Lazy Magnet "Why Go On?" C20 cassette
Lazy Magnet is one of those “you never know what you’re going to get” acts, but you can be assured that it will always be good stuff. This tape is mainly drone/mood music, with some curious twists.
The first side definitely drops you into heavy drone territory with what sounds like an infinite-sustain vibrato keyboard note and some hissing/whistling that sometimes sounds like a tea kettle or a distant jet plane gradually taking off. It’s actually well-paced for the length of the side, building (or achieving lift-off) and then gently settling again just before the side is out. Then the piece starts to fade into some guitar strumming and vocals and I almost thought this was going to transition into some kind of moan-wave/new-weird-america/retro-hippie thing. But then the side abruptly ended.

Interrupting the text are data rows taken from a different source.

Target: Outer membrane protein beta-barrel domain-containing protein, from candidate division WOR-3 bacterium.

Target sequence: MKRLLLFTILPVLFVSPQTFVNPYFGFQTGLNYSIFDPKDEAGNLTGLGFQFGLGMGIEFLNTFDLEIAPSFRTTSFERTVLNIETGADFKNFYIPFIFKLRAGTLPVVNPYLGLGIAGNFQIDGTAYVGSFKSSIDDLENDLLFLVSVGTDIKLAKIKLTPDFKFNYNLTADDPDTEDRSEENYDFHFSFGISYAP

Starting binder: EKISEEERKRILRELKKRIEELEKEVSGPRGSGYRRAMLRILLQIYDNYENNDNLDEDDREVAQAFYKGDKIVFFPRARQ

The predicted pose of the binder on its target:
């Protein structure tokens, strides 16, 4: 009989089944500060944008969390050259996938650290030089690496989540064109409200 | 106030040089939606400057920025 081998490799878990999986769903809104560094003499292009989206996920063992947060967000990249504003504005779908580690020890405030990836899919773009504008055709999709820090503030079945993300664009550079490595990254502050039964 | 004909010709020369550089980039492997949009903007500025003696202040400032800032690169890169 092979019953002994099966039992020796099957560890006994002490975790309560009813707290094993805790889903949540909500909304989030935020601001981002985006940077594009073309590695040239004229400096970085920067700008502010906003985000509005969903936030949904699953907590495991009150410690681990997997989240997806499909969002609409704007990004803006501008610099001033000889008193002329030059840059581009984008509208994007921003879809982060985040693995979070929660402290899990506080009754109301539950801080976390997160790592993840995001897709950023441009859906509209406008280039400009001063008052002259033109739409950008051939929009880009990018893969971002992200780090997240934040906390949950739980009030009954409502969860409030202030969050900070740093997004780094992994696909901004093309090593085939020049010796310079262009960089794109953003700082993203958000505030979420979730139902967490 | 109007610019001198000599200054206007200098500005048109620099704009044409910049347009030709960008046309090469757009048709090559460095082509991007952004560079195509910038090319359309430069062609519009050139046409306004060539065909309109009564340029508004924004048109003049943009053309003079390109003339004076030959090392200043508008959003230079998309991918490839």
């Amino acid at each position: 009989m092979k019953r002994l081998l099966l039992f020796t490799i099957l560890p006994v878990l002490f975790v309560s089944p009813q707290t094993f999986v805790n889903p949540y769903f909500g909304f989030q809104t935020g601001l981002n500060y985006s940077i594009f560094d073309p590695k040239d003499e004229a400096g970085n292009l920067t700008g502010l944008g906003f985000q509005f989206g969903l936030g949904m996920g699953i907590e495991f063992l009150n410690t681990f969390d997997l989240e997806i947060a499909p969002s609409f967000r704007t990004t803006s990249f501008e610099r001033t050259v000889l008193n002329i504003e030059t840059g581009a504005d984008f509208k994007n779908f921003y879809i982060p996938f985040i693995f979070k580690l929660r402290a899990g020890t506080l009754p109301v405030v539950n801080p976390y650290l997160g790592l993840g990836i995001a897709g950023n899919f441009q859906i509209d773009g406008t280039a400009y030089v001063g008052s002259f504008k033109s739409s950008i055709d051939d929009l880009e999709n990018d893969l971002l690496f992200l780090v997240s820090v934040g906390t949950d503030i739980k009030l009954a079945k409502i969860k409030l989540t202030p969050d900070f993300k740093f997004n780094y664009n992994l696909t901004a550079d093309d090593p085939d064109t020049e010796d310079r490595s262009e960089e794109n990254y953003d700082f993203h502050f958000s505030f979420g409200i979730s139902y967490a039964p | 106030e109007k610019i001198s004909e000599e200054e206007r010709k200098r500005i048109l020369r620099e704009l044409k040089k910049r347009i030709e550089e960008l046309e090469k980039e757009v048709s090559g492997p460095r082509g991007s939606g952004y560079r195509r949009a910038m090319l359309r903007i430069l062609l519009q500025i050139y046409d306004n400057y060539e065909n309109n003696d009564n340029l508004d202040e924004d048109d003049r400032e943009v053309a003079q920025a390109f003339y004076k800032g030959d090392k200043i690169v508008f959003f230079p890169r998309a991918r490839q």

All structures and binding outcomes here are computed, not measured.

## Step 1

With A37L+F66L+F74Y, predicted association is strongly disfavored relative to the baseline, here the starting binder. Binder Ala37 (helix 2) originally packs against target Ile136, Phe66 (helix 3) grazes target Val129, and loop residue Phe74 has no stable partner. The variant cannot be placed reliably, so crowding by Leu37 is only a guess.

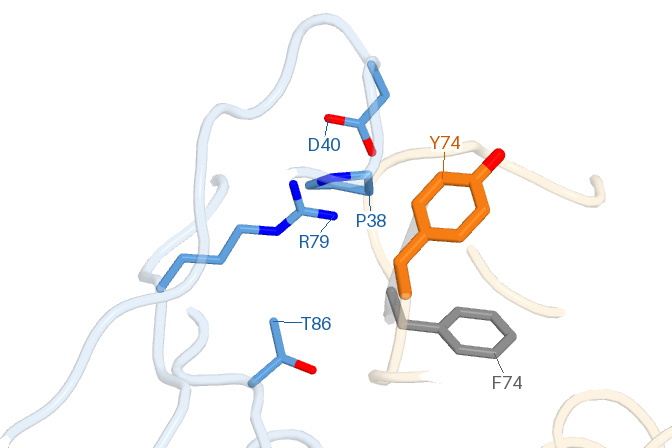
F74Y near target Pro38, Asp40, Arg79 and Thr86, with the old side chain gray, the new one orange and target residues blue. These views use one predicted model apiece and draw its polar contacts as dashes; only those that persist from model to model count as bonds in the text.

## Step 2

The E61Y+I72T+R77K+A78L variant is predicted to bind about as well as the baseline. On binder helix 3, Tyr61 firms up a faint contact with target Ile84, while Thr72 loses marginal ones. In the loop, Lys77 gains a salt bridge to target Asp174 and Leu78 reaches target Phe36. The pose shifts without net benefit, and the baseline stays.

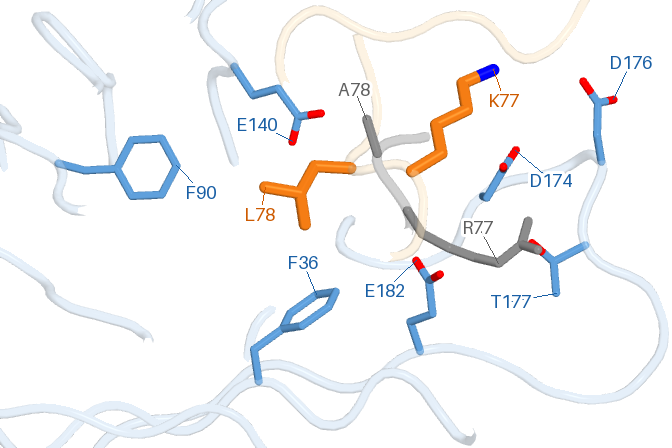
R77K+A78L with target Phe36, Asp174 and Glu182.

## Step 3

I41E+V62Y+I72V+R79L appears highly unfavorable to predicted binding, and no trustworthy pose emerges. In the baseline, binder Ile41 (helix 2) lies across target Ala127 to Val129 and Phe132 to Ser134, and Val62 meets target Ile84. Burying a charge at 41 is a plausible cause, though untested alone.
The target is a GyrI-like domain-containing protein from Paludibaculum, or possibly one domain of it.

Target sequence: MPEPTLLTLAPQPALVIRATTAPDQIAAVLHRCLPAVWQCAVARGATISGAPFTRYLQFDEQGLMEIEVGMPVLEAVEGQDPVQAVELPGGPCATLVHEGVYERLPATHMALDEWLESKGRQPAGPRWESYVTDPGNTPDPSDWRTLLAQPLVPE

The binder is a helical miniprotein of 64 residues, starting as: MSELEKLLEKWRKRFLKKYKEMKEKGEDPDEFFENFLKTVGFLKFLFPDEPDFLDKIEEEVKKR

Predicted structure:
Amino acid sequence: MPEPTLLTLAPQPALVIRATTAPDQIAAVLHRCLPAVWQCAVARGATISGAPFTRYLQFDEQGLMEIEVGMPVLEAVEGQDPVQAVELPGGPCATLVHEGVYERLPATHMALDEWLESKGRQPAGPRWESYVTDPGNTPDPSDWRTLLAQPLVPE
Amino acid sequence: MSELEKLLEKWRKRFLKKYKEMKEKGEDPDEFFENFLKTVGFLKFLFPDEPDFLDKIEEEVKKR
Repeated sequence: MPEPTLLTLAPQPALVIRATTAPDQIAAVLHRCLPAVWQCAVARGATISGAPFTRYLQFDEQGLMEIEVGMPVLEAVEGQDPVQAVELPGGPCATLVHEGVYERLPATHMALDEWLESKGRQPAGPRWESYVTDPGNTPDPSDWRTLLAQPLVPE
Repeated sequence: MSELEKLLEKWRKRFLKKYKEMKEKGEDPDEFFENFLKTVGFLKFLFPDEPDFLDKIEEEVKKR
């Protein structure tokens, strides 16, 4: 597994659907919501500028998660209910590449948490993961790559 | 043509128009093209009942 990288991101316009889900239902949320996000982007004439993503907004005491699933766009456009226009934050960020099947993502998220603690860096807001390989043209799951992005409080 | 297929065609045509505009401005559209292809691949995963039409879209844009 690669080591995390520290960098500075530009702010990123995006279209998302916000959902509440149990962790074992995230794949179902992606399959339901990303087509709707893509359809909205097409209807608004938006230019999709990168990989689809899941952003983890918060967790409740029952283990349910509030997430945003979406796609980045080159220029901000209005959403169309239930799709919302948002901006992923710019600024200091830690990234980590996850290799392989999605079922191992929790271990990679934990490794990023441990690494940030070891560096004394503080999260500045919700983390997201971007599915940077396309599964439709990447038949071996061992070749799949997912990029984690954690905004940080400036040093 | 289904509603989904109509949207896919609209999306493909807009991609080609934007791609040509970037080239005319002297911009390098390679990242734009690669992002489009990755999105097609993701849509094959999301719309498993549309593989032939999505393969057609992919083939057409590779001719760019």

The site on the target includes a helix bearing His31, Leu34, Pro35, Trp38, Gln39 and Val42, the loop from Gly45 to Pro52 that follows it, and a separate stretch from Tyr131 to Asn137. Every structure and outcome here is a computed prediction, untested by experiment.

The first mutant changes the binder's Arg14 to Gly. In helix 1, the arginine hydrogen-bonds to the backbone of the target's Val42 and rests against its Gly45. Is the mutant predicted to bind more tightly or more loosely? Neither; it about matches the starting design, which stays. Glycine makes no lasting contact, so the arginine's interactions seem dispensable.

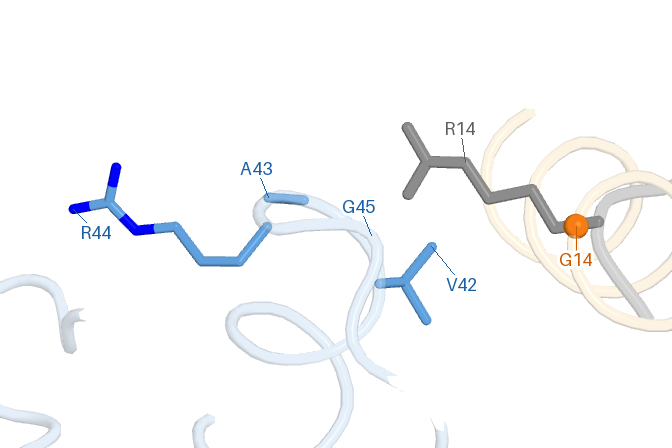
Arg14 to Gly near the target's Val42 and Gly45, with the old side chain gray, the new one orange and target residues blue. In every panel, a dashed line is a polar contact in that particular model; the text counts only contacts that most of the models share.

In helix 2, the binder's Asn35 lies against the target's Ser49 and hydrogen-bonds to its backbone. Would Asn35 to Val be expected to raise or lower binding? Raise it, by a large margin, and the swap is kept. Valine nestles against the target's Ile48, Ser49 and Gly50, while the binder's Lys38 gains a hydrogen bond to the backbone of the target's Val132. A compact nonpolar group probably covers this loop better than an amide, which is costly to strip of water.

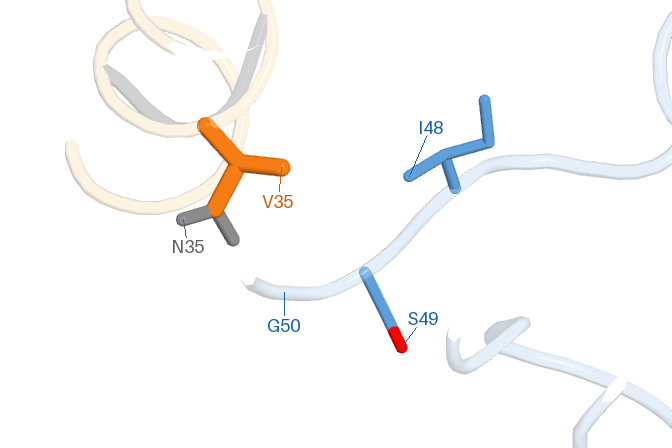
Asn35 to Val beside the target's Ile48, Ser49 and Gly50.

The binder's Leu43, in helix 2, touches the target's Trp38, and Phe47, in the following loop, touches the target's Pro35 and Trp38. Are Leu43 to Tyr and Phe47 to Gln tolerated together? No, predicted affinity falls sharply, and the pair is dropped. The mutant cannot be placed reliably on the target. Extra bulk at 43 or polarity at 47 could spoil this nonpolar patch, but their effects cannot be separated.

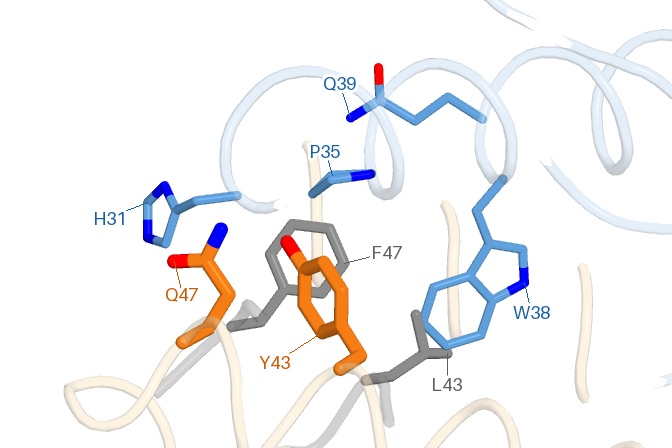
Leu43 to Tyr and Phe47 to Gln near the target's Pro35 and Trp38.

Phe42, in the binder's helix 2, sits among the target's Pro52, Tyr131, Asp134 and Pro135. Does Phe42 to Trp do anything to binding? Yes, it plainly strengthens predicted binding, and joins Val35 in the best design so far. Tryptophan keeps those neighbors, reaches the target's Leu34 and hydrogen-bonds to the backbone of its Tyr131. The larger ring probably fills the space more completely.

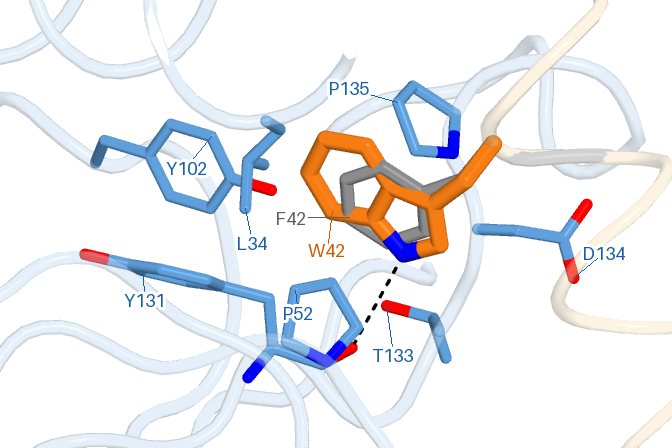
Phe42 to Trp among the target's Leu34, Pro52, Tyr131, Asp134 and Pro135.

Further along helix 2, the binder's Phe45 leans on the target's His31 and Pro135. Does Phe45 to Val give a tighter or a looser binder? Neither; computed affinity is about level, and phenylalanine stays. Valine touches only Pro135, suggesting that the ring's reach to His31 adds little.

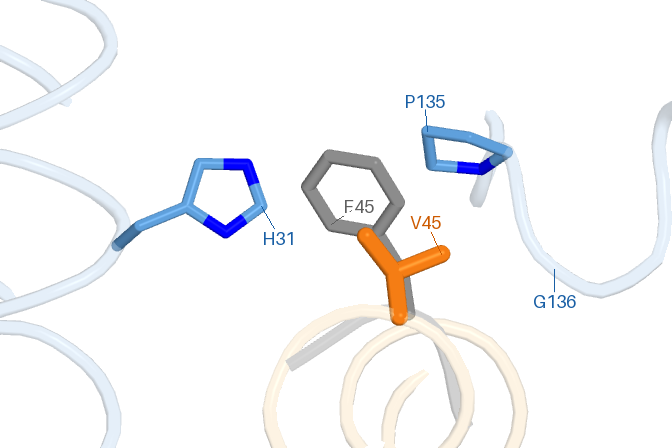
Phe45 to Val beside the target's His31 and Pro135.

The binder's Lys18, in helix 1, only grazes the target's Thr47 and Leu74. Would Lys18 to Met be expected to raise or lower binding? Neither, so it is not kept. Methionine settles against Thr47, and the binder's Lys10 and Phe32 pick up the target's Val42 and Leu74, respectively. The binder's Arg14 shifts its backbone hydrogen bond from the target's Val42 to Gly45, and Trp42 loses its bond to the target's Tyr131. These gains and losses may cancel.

Then strangely side 2 starts off sounding like it’s rewound 30 seconds and you’re still in the same drone, except instead of fading into some kind of meandering hippie jam, it (thankfully) transforms instead into what sounds an awful lots like a John Carpenter soundtrack. Gradually shifting and melodic plink-plonk 80′s synthesizer notes keep the tension at a slow boil. The knobs get tweaked a bit here and there and everything gets a little Moogey until the piece fades out. Then as a final head-scratcher, there’s some low, distant droning and what sound like the beginning of a new piece of music begins to fade in, but the tape ends before it becomes very audible.
This is definitely background or soundtrack music, though there’s a slow constant shift to everything. The mysterious end of each side also makes me wonder if my tape got dubbed wrong. Is it just a fake out, or a genuine mistake? I guess if you get a copy of this tape I can’t guarantee it will sound exactly the same as what I describe, but then that would be in keeping with the Lazy Magnet anti-aesthetic. You really do never know what you will get.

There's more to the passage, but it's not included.